Always forward arguments with
super(...args)in a mixin constructor. Skipping it silently breaks initialization for any class lower in the chain.
Object-assign mixins
A lighter form copies methods directly onto a prototype with Object.assign. There is no subclass and no super chain — just a flat merge of methods. This is simple but cannot call overridden behavior on the host class.
const flyer = {
fly() {
return `${this.name} takes off`;
},
};
const swimmer = {
swim() {
return `${this.name} dives in`;
},
};
class Duck {
constructor(name) {
this.name = name;
}
}
Object.assign(Duck.prototype, flyer, swimmer);
const d = new Duck("Donald");
console.log(d.fly());
console.log(d.swim());
Output:
Donald takes off
Donald dives in
Function mixins vs object mixins
The two styles solve overlapping problems but differ in capability. Pick based on whether you need constructor logic or a super chain.

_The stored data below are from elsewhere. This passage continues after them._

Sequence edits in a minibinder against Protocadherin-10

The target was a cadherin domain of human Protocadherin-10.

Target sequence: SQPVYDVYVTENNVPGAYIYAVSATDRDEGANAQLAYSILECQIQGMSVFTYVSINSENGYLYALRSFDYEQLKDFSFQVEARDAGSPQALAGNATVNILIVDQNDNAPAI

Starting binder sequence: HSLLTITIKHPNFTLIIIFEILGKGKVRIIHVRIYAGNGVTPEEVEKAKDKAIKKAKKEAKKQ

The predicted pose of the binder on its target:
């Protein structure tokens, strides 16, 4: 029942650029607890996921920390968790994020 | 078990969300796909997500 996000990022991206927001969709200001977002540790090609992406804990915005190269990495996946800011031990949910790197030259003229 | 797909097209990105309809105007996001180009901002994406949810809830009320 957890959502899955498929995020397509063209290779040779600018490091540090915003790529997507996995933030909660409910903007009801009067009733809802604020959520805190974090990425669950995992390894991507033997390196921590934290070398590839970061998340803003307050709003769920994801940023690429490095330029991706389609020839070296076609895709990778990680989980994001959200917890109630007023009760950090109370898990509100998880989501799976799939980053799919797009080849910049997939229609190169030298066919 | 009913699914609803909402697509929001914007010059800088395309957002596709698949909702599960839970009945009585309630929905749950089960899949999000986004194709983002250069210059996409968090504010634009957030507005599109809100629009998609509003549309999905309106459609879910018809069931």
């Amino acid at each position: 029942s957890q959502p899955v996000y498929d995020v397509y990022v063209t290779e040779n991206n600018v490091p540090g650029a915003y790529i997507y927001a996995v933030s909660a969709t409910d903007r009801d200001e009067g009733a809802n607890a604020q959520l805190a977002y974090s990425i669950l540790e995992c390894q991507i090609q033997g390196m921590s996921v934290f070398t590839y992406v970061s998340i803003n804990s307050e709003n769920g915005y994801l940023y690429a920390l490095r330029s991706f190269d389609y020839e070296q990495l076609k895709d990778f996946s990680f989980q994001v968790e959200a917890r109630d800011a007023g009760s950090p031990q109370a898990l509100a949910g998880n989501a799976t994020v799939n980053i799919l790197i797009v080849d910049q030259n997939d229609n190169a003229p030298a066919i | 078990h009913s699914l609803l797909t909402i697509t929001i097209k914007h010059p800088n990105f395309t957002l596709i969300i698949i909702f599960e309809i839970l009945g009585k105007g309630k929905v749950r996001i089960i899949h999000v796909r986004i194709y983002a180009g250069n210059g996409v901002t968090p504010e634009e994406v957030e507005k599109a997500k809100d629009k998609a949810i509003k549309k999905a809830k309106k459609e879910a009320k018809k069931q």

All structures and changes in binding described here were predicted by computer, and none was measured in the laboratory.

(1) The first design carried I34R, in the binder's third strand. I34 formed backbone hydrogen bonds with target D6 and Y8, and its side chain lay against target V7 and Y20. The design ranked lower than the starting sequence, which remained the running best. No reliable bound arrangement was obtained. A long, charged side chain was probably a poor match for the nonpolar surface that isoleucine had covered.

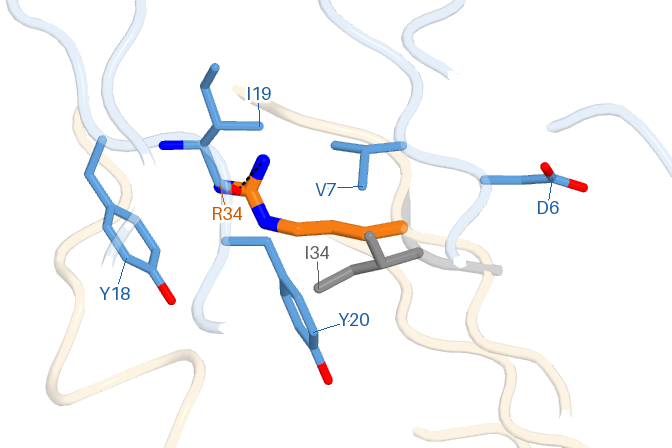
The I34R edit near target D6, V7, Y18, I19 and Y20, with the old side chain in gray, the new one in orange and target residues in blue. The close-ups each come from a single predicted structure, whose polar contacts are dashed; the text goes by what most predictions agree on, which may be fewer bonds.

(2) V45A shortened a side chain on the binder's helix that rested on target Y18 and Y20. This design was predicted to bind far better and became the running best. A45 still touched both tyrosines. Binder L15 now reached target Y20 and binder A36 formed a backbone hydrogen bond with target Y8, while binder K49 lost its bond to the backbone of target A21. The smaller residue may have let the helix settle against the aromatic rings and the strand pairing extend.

| Aspect | Function mixin (Base) => class | Object mixin Object.assign |
|---|---|---|
| Adds constructor logic | Yes, via super(...args) | No |
Supports super calls | Yes | No |
Works with instanceof | Yes (each layer is a class) | No (no new class created) |
| Syntax overhead | Higher | Minimal |
| Best for | Stateful, layered behavior | Stateless method bundles |
Composition over inheritance
Deep inheritance trees couple classes to ancestors they may not fully need, and changes ripple downward unpredictably. Composition flips the model: build behavior from small objects you delegate to, choosing capabilities per instance rather than per class.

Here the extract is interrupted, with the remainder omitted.